Saturday, September 27

"For a moment there, I thought we were in trouble."

I remember once trying to figure out where one could place the cut-off between the generations of "classic" film actors and "modern" film actors. First off, you have the giants: Cary Grant and Jimmy Stewart and Henry Fonda and Clark Gable. Close on their heels you have the era of Gregory Peck and Burt Lancaster and Kirk Douglas and Robert Mitchum. Then the transition starts to happen: you get Chalton Heston, Jack Lemmon, Marlon Brando, Rock Hudson, Rod Steiger, George C. Scott – the generation that would bridge the divide into the era of television, the age of Clint Eastwood, Steve McQueen, Robert Duvall, and Robert Redford.

With all these overlapping generations of great actors, where does one place the segue between, to co-opt comics terminology, the Golden and Silver ages? (In comics, that moment would be the emergence of the Flash in 1956.)
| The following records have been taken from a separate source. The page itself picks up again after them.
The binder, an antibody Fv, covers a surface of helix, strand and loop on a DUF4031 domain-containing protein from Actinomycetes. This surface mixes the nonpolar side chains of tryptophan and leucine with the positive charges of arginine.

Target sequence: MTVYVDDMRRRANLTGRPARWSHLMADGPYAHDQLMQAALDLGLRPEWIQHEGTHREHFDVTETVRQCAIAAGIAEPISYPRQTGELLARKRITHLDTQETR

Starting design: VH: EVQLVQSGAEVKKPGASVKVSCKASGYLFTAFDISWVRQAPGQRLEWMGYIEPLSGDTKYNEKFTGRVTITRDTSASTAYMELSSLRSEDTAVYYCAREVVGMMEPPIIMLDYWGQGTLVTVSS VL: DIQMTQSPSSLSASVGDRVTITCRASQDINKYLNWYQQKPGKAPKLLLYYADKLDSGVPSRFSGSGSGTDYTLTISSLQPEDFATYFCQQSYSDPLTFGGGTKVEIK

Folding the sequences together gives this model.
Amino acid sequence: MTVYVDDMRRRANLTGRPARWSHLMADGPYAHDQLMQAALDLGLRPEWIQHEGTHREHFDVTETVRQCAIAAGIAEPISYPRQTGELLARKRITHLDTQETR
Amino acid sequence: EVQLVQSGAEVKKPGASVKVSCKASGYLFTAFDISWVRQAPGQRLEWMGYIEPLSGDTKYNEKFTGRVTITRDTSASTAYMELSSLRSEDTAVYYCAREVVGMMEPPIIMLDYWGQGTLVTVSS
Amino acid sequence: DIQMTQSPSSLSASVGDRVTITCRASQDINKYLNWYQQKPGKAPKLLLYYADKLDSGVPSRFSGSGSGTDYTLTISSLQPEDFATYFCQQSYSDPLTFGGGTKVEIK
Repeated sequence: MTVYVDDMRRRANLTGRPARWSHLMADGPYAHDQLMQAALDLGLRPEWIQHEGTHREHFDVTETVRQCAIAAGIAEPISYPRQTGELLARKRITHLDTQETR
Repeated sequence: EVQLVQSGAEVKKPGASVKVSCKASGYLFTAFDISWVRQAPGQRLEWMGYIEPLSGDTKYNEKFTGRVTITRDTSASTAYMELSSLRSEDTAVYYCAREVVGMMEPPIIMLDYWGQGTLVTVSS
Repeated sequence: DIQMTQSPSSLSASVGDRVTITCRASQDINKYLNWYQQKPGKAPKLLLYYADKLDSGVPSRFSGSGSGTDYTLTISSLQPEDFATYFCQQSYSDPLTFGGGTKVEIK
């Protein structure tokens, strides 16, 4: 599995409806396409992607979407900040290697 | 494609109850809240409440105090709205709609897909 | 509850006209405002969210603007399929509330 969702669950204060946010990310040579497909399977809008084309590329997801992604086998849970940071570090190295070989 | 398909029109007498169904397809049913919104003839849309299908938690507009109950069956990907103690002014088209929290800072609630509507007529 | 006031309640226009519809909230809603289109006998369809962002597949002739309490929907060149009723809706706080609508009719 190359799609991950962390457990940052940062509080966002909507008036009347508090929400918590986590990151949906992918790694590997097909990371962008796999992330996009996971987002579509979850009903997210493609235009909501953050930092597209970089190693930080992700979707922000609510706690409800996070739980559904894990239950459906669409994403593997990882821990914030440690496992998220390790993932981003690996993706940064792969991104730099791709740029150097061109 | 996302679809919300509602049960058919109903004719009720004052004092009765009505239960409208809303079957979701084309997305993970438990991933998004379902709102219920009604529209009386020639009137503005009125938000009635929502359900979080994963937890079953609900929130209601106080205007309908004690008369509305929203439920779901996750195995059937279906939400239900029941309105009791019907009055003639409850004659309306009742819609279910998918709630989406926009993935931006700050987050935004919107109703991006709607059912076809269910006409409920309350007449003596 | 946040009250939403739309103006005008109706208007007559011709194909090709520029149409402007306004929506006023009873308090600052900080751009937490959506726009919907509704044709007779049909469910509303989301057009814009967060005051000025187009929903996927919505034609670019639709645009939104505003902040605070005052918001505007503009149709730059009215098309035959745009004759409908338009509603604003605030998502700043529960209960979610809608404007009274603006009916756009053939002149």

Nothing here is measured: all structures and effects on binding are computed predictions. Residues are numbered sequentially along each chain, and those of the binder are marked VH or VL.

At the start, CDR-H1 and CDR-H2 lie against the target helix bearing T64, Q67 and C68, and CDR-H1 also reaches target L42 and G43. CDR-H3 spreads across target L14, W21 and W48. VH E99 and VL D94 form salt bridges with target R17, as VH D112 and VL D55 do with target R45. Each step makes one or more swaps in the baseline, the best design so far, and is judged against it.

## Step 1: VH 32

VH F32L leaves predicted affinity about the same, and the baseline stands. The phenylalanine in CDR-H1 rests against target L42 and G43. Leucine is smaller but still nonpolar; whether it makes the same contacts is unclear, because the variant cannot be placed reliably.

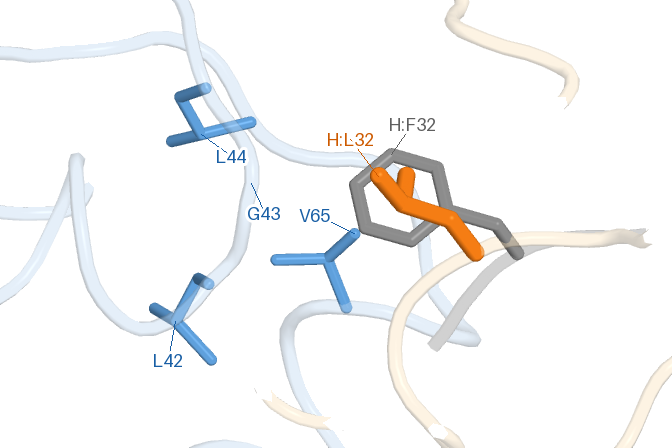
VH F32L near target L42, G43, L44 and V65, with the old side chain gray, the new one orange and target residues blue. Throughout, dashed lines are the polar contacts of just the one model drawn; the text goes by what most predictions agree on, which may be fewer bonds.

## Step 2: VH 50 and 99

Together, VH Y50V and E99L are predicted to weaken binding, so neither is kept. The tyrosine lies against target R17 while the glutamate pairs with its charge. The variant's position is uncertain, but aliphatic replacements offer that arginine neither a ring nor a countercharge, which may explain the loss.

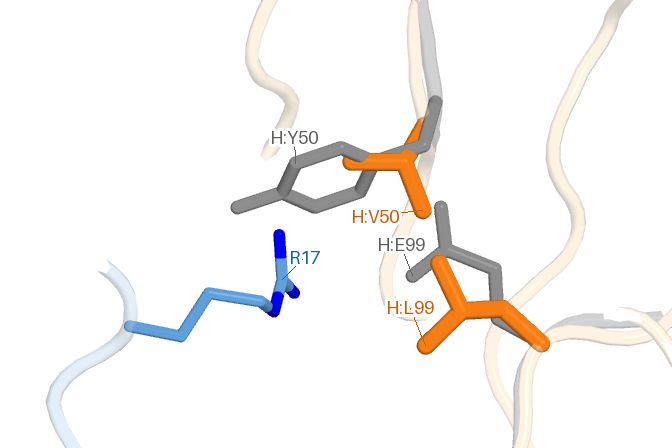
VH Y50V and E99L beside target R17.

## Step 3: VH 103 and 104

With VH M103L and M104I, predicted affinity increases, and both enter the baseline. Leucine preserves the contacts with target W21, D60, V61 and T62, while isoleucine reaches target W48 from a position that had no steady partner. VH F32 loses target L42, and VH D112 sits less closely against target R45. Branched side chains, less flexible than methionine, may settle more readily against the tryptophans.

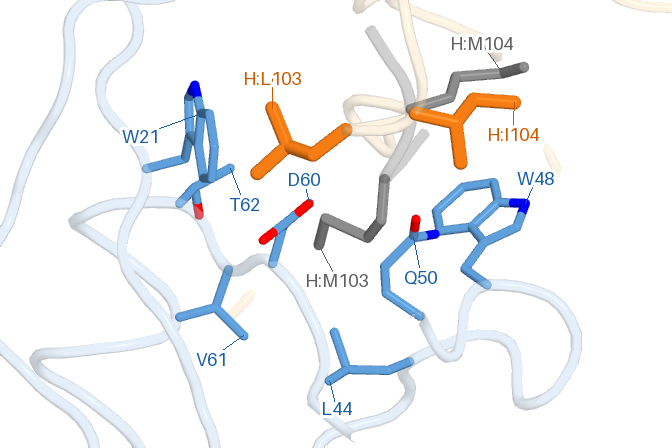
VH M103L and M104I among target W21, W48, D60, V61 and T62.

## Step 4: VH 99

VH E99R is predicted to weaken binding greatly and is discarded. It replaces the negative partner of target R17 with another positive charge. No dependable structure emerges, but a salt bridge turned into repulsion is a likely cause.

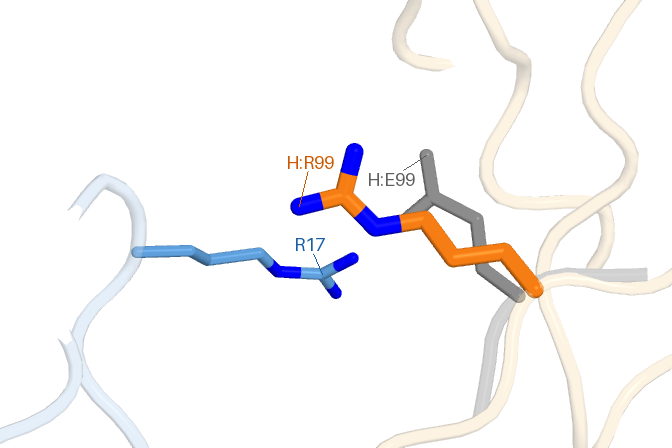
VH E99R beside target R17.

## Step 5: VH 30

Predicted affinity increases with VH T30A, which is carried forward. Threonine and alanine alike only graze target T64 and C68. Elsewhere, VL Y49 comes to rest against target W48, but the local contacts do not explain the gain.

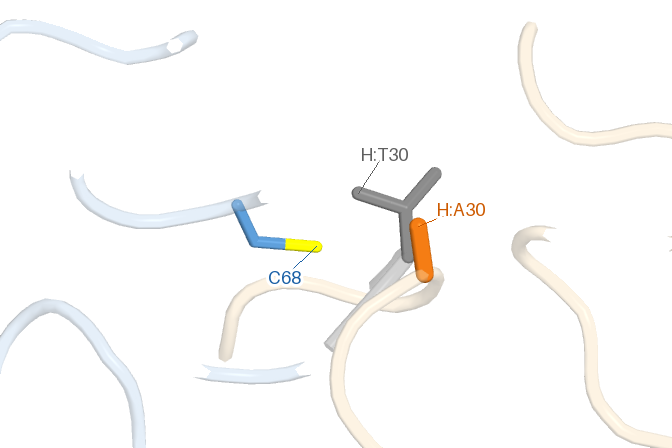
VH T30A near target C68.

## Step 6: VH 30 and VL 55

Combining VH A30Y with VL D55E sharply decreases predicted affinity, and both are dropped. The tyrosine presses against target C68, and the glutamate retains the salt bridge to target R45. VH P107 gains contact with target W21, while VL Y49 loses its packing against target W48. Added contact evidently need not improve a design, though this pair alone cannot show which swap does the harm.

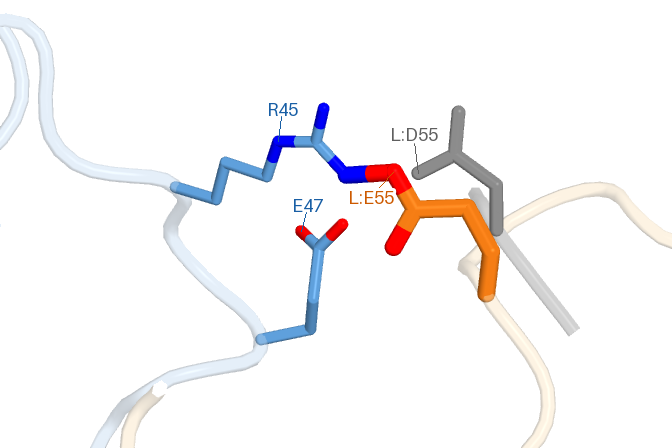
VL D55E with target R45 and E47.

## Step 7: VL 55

It's tempting to place this bridge at the appearance of Heston and Brando in the early 1950s, but somehow, they feel like they still belong to the older, classic generation more than the new.

No, the real moment of transition, I think, can be placed on the rise of two men: James Dean in 1955, and following his death, the man who stepped into the void – the great Paul Newman.
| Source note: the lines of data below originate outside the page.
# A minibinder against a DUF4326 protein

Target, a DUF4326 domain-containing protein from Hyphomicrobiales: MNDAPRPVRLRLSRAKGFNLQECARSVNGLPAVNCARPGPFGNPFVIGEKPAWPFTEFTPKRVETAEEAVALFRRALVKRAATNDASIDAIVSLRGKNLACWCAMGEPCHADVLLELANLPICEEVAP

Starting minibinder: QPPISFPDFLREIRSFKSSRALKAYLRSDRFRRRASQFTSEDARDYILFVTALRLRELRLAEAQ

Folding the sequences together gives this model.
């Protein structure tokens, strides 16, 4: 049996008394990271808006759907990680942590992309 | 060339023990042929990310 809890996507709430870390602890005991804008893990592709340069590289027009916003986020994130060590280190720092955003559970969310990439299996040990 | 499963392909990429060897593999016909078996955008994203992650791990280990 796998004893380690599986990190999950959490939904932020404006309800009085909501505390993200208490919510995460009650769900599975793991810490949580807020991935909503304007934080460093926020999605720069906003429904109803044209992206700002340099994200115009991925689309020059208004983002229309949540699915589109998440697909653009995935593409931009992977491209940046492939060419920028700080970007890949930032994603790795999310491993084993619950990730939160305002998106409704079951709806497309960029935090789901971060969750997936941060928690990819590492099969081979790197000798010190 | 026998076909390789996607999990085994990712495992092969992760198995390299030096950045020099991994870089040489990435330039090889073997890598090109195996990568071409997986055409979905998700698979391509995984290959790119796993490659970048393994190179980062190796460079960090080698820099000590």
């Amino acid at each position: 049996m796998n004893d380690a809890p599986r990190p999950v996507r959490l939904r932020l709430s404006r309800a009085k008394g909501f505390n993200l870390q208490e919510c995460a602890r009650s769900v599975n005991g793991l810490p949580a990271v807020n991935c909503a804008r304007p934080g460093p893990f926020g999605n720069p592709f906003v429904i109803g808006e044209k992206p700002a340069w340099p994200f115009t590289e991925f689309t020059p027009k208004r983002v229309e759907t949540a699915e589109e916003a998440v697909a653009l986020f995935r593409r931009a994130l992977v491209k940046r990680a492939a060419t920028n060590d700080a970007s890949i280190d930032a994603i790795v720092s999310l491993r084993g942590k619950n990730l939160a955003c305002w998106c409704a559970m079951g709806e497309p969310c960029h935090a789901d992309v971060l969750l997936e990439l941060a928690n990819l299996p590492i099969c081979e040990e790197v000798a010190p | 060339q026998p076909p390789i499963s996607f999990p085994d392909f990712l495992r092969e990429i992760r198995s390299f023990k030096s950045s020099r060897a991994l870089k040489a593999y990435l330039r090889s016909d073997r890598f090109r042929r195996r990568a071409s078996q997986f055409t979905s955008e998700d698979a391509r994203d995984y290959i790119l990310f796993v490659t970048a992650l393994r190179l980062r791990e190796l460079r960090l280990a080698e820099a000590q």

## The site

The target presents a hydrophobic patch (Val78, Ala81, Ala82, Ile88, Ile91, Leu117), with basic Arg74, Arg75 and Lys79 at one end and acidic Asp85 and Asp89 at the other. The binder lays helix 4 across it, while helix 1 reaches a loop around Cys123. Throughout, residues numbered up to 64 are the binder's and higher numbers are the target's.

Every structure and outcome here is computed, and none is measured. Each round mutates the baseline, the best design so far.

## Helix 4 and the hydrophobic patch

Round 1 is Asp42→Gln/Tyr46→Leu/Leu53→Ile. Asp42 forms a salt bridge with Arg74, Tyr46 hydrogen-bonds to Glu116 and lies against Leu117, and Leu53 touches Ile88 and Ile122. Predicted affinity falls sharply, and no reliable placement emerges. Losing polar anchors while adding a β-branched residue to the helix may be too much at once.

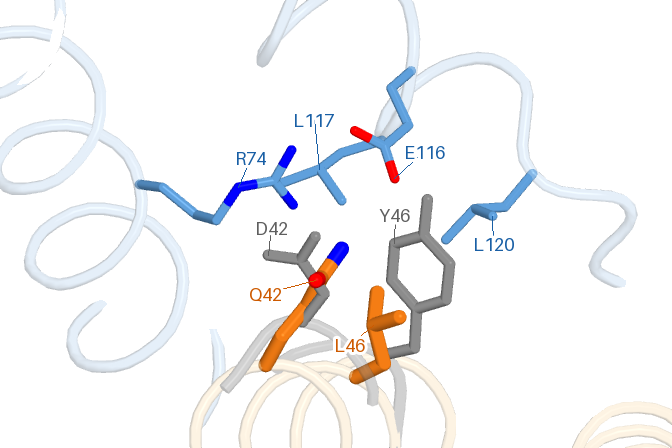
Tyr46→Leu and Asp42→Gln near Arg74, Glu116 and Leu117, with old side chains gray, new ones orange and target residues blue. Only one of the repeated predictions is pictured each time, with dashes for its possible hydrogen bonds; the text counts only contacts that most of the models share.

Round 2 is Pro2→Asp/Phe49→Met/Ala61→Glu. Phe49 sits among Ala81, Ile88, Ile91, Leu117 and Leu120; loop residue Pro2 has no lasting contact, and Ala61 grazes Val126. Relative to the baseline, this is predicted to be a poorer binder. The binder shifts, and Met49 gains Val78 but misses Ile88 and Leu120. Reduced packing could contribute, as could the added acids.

Newman didn't really "hit" until 1958, with three great films: The Long Hot Summer, The Left-Handed Gun, and Cat on a Hot Tin Roof. It's not hard to see that early on (and even as late as Hud in 1963 and Cool Hand Luke in 1967) Newman was very much the continuation of Dean. But by the time of Butch & Sundance in 1969, it's clear that Newman had broken out of that angsty mold and was embracing broader and more joyful roles. And that's the Newman that I think most of us loved best.

In any case, if you want to talk about the greatest actors of all time, you have to look at two camps: pre-Newman and post-Newman. He was both the Last of the Classics and the First of the Modern Greats.

Tough news today. We lost our Flash.